THE BENEFITS OF ELECTRIC DIAPHRAGM PUMPS OVER CENTRIFUGAL PUMPS

Centrifugal pumps are incompatible with a large number of fluids. The relatively simple design is limiting when there is any variation in a processes’ parameters such as flow rate and pressure. Graco’s QUANTM electric operated double diaphragm (EODD) pumps address all of these issues.

Centrifugal pumps

Centrifugal pumps are by far the most commonly used pumps on the market because they are reasonably priced and offer a good price/performance ratio for high flow applications. However, centrifugal pumps have a number of limitations that make them less than ideal for a range of industrial and hygienic applications.

• Narrow optimum operating range and efficiency point
  Centrifugal pumps have a specific impeller diameter, which means they only operate at optimum efficiency at a specific flow. The preferred flow range below or above this best efficiency point (BEP) is quite narrow. Not only does working outside the preset range significantly reduce the pump’s efficiency, but eventually, it also leads to cavitation, vibration, impeller damage, suction and discharge recirculation, or reduced bearing and seal life forcing complete rebuilds of the whole unit.

• Impact of changes in viscosity
  Some liquids can vary in viscosity due to temperature, chemical reaction or separation (varied layers or solids).
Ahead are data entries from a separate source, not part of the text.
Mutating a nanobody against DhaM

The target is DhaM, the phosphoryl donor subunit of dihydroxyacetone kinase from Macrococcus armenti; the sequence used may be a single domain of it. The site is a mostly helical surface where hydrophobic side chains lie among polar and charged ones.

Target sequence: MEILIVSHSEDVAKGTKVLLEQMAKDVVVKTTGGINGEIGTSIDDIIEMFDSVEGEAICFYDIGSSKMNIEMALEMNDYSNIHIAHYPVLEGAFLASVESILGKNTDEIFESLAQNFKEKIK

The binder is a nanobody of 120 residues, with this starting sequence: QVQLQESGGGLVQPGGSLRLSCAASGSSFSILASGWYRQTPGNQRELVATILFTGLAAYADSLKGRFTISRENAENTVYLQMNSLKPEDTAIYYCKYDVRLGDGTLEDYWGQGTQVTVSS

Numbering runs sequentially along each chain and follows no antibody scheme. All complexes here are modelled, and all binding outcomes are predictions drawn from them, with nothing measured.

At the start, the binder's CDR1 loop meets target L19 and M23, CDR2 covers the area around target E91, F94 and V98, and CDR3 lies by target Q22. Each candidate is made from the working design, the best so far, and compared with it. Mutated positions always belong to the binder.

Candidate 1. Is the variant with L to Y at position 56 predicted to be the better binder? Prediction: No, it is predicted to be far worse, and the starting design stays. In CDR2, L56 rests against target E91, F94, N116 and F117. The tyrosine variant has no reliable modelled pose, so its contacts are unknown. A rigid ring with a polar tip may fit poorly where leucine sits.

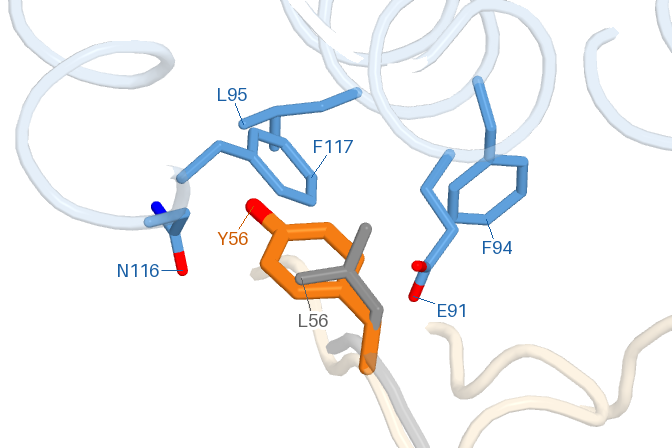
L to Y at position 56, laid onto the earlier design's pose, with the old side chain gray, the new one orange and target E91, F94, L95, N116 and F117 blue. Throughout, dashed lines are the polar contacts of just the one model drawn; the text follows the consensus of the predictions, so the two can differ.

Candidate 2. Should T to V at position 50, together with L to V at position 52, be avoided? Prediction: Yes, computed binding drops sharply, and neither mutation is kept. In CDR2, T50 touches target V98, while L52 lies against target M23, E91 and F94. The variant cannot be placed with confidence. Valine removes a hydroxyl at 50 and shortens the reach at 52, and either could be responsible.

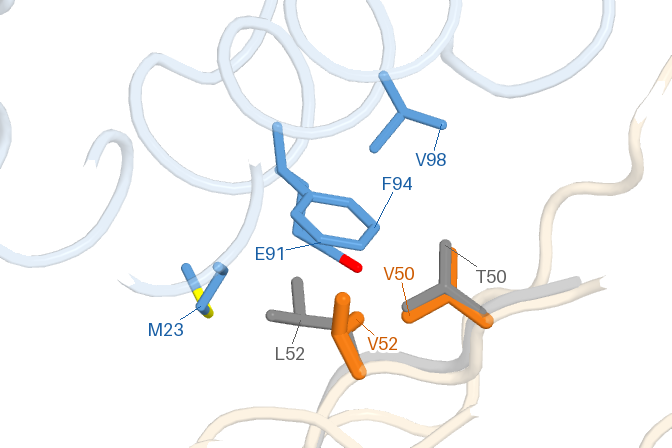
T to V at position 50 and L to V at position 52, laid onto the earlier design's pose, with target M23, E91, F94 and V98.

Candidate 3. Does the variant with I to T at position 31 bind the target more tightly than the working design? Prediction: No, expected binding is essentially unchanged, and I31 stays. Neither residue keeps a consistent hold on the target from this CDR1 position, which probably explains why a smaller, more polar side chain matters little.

The performance of a centrifugal pump is especially impacted when pumping more viscous liquids, because of the increased resistance to flow as the impeller rotates. The volume pumped by a centrifugal pump depends on head (back pressures) viscosity and the homogeneity of the material. If these values vary dynamically in a certain application, it is difficult to keep a centrifugal pump operating close to its best efficiency and also without prematurely wearing out the pump.

• Damage caused by deadheading
  When a discharge valve is closed or a line blockage occurs, it causes the fluid to recirculate in the pump, and pressure to continue to build resulting in a build-up of motor temperatures. When a pump is run in a deadheaded condition for too long, the excess heat damages the expensive seals and reduces pump life. Without purchasing additional sensors and controllers, a centrifugal pump will continue to run until something fails. The extra cost of these additional sensors and controllers needs to be included in the total cost evaluation.

• Not self-priming
  Most centrifugal pumps are not self-priming. For the pump to work properly, its casing must be filled with liquid before start-up. When the casing fills with vapors or gases, the pump impeller becomes gas-bound and incapable of pumping. To make sure the pump remains primed and does not become gas-bound, centrifugal pumps need to be installed below the fluid level, from which the pump takes its suction. Alternatively, the pump can be primed by supplying liquid under pressure through another pump placed in the suction line.

• Unsuitable for abrasives and solids
  Particularly in the chemical industry, selecting a centrifugal pump for pumping solids is quite a challenge, as process owners need a pump that is not only compatible with the chemicals being processed, but also capable of handling solids without choking the impeller and thus causing increased pump wear and potential blockages. The centrifugal pump types that are suited to this specific set of applications tend to have lower performance areas and be more expensive. 

• Unsuitable for shear-sensitive liquids
  High-speed systems, such as the centrifugal pump, tend to shear liquids which is why this technology is not the best choice for shear-sensitive liquids.

• Unable to run dry
  A centrifugal pump cannot run dry without causing damage to the system. The system needs to have resistance to dissipate rotation speed of the impeller.